## Problem details:
Output all of the entries exactly as written.

───── Given records

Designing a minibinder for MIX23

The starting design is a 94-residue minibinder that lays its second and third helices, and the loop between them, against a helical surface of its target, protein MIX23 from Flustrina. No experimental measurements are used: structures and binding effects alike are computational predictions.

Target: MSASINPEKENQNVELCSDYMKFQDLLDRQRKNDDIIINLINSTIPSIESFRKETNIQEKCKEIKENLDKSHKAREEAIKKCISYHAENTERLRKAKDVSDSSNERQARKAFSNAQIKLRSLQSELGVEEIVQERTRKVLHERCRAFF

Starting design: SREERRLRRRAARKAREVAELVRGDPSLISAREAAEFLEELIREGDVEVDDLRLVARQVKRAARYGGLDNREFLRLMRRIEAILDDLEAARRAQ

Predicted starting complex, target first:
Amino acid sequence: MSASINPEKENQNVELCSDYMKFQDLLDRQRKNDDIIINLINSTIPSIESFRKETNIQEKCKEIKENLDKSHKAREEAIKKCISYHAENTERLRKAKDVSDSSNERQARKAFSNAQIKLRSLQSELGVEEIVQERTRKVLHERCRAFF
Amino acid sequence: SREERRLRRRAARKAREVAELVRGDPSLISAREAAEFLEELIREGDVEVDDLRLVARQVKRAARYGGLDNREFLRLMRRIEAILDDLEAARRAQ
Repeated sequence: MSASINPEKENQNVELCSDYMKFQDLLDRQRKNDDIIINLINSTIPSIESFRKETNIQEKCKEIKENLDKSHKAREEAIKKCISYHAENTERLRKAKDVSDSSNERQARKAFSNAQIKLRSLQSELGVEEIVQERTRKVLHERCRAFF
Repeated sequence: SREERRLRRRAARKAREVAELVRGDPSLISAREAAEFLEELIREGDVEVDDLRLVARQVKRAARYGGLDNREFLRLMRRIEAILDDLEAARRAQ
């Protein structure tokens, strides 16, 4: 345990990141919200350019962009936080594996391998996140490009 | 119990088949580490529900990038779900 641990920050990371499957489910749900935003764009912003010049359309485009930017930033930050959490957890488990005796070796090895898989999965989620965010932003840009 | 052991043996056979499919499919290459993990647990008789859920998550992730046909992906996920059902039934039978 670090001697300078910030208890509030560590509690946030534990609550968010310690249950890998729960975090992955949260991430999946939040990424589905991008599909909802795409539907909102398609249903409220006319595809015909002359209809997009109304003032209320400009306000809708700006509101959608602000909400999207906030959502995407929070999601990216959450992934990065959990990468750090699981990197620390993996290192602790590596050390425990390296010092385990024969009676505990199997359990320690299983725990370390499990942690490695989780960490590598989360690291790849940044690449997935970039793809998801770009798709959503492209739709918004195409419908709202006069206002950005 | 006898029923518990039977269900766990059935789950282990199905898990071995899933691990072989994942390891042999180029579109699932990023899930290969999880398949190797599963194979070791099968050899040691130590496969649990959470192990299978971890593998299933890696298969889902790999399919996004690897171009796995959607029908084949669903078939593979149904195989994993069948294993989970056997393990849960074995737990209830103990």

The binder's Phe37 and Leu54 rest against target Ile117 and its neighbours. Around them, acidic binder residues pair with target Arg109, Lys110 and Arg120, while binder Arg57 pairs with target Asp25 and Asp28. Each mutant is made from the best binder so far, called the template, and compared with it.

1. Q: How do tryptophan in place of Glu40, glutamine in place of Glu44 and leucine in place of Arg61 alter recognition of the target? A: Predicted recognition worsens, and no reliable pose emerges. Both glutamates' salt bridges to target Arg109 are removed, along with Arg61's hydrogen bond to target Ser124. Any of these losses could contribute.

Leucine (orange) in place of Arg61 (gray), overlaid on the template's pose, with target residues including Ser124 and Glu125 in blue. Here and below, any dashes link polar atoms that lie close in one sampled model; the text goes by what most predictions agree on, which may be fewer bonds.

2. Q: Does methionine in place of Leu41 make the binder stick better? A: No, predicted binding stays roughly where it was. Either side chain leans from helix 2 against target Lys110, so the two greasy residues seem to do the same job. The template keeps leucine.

──────────

## Problem solution:
Designing a minibinder for MIX23

The starting design is a 94-residue minibinder that lays its second and third helices, and the loop between them, against a helical surface of its target, protein MIX23 from Flustrina. No experimental measurements are used: structures and binding effects alike are computational predictions.

Target: MSASINPEKENQNVELCSDYMKFQDLLDRQRKNDDIIINLINSTIPSIESFRKETNIQEKCKEIKENLDKSHKAREEAIKKCISYHAENTERLRKAKDVSDSSNERQARKAFSNAQIKLRSLQSELGVEEIVQERTRKVLHERCRAFF

Starting design: SREERRLRRRAARKAREVAELVRGDPSLISAREAAEFLEELIREGDVEVDDLRLVARQVKRAARYGGLDNREFLRLMRRIEAILDDLEAARRAQ

Predicted starting complex, target first:
Amino acid sequence: MSASINPEKENQNVELCSDYMKFQDLLDRQRKNDDIIINLINSTIPSIESFRKETNIQEKCKEIKENLDKSHKAREEAIKKCISYHAENTERLRKAKDVSDSSNERQARKAFSNAQIKLRSLQSELGVEEIVQERTRKVLHERCRAFF
Amino acid sequence: SREERRLRRRAARKAREVAELVRGDPSLISAREAAEFLEELIREGDVEVDDLRLVARQVKRAARYGGLDNREFLRLMRRIEAILDDLEAARRAQ
Repeated sequence: MSASINPEKENQNVELCSDYMKFQDLLDRQRKNDDIIINLINSTIPSIESFRKETNIQEKCKEIKENLDKSHKAREEAIKKCISYHAENTERLRKAKDVSDSSNERQARKAFSNAQIKLRSLQSELGVEEIVQERTRKVLHERCRAFF
Repeated sequence: SREERRLRRRAARKAREVAELVRGDPSLISAREAAEFLEELIREGDVEVDDLRLVARQVKRAARYGGLDNREFLRLMRRIEAILDDLEAARRAQ
């Protein structure tokens, strides 16, 4: 345990990141919200350019962009936080594996391998996140490009 | 119990088949580490529900990038779900 641990920050990371499957489910749900935003764009912003010049359309485009930017930033930050959490957890488990005796070796090895898989999965989620965010932003840009 | 052991043996056979499919499919290459993990647990008789859920998550992730046909992906996920059902039934039978 670090001697300078910030208890509030560590509690946030534990609550968010310690249950890998729960975090992955949260991430999946939040990424589905991008599909909802795409539907909102398609249903409220006319595809015909002359209809997009109304003032209320400009306000809708700006509101959608602000909400999207906030959502995407929070999601990216959450992934990065959990990468750090699981990197620390993996290192602790590596050390425990390296010092385990024969009676505990199997359990320690299983725990370390499990942690490695989780960490590598989360690291790849940044690449997935970039793809998801770009798709959503492209739709918004195409419908709202006069206002950005 | 006898029923518990039977269900766990059935789950282990199905898990071995899933691990072989994942390891042999180029579109699932990023899930290969999880398949190797599963194979070791099968050899040691130590496969649990959470192990299978971890593998299933890696298969889902790999399919996004690897171009796995959607029908084949669903078939593979149904195989994993069948294993989970056997393990849960074995737990209830103990």

The binder's Phe37 and Leu54 rest against target Ile117 and its neighbours. Around them, acidic binder residues pair with target Arg109, Lys110 and Arg120, while binder Arg57 pairs with target Asp25 and Asp28. Each mutant is made from the best binder so far, called the template, and compared with it.

1. Q: How do tryptophan in place of Glu40, glutamine in place of Glu44 and leucine in place of Arg61 alter recognition of the target? A: Predicted recognition worsens, and no reliable pose emerges. Both glutamates' salt bridges to target Arg109 are removed, along with Arg61's hydrogen bond to target Ser124. Any of these losses could contribute.

Leucine (orange) in place of Arg61 (gray), overlaid on the template's pose, with target residues including Ser124 and Glu125 in blue. Here and below, any dashes link polar atoms that lie close in one sampled model; the text goes by what most predictions agree on, which may be fewer bonds.

2. Q: Does methionine in place of Leu41 make the binder stick better? A: No, predicted binding stays roughly where it was. Either side chain leans from helix 2 against target Lys110, so the two greasy residues seem to do the same job. The template keeps leucine.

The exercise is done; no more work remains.